■ What the task requires:
What is needed is an exact repeat of the lines from the one holding "Tutor: Predicted binding" through the final line of the data, with no pictures.

- Opening Delimiter -

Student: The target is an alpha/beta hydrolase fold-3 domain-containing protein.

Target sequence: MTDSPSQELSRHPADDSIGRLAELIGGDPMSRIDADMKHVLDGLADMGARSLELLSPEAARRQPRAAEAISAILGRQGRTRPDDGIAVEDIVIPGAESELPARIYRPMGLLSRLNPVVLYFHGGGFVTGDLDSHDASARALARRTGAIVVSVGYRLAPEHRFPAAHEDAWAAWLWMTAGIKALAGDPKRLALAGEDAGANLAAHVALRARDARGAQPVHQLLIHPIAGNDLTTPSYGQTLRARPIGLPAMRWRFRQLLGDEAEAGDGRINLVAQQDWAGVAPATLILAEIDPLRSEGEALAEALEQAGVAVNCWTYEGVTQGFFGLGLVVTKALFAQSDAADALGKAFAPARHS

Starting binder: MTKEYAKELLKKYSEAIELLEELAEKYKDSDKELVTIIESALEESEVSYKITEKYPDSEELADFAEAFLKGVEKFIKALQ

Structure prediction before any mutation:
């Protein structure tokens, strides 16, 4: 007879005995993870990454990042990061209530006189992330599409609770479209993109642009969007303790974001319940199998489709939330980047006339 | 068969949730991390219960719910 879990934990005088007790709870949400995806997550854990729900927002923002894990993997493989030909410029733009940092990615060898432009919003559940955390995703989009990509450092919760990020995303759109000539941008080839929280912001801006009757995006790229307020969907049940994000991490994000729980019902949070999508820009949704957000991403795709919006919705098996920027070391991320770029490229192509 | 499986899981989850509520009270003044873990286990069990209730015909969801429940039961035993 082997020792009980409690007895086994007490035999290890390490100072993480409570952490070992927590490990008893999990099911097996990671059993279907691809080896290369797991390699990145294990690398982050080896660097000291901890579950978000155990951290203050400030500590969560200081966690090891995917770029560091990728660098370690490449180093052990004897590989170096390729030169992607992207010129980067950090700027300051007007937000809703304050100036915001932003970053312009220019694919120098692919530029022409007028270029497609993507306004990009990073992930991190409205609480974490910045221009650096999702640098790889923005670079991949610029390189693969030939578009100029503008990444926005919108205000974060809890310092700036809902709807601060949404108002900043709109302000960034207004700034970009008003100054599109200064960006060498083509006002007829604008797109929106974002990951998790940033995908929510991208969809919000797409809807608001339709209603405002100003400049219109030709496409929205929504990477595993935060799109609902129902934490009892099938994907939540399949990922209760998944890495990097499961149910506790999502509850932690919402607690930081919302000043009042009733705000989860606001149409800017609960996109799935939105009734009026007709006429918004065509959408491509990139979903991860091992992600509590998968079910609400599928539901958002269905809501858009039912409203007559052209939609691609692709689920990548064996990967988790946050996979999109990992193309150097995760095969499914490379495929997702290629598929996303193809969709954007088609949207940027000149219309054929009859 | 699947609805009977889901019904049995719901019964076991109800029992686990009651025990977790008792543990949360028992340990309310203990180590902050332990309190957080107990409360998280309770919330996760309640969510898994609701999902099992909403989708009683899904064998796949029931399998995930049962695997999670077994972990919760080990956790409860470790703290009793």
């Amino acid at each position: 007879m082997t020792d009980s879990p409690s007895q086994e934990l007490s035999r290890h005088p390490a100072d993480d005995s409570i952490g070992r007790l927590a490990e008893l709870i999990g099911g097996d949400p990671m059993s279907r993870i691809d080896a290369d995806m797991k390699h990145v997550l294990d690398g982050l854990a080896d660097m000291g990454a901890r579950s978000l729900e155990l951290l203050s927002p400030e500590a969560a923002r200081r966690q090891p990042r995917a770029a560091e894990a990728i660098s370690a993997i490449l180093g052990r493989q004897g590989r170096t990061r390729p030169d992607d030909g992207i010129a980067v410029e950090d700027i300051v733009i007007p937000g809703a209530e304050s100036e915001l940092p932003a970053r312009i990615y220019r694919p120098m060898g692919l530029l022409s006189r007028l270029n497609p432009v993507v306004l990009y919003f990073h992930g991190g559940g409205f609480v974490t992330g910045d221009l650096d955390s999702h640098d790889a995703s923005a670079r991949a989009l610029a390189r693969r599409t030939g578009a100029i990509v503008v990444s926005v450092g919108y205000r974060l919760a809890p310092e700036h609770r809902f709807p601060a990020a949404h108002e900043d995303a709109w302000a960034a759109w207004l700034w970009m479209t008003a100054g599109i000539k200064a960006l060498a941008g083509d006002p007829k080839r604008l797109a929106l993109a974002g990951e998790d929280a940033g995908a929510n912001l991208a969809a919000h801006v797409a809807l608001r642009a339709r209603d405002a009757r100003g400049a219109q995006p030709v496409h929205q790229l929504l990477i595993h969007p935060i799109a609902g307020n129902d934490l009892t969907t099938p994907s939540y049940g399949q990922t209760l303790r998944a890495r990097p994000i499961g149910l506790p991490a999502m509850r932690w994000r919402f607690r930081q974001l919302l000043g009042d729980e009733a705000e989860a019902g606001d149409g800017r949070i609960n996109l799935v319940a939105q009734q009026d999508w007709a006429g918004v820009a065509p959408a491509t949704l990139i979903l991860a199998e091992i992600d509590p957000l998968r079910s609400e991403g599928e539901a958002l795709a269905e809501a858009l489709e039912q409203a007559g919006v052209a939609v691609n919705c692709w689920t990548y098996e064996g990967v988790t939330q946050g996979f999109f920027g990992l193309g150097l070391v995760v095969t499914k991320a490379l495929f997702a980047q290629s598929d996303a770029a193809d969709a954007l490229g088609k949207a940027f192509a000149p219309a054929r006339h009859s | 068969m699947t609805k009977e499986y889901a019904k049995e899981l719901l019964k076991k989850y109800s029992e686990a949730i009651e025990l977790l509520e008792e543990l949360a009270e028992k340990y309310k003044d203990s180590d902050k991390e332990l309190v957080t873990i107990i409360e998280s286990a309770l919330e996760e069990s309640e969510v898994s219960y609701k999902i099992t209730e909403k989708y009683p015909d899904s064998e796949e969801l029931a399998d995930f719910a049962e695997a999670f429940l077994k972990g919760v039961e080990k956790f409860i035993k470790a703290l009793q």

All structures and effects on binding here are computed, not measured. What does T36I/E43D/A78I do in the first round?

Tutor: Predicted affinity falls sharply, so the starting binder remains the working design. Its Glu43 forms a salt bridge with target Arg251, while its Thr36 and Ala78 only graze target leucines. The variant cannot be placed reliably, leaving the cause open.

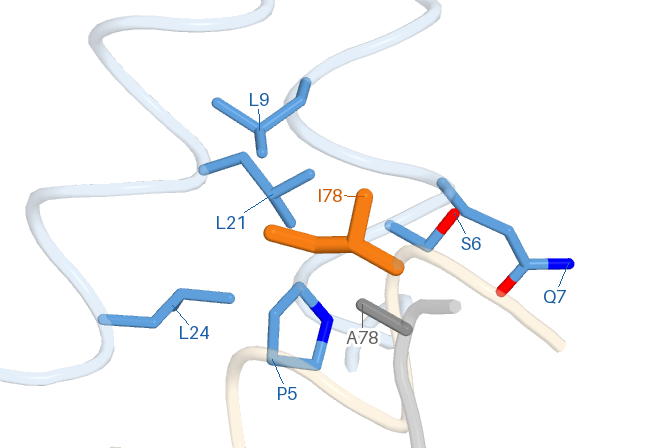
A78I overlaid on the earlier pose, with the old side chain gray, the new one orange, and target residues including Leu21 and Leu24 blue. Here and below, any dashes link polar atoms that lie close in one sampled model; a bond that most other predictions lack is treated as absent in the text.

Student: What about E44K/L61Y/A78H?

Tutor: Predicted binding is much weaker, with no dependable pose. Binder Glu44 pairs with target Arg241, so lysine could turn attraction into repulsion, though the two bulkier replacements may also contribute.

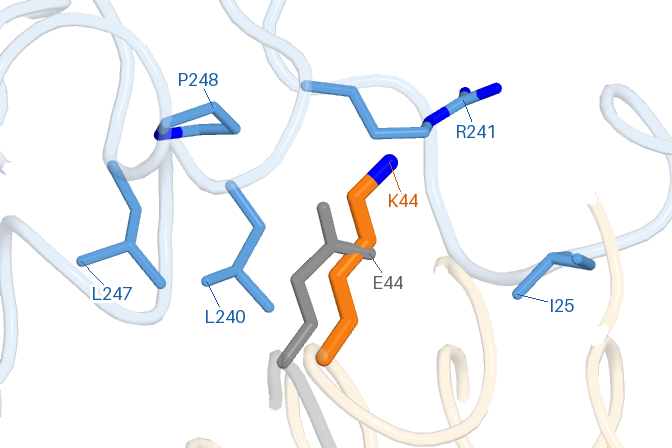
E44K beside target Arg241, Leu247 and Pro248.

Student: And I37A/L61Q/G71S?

- Closing Delimiter -

■ Written solution:
Tutor: Predicted binding is much weaker, with no dependable pose. Binder Glu44 pairs with target Arg241, so lysine could turn attraction into repulsion, though the two bulkier replacements may also contribute.

E44K beside target Arg241, Leu247 and Pro248.

Student: And I37A/L61Q/G71S?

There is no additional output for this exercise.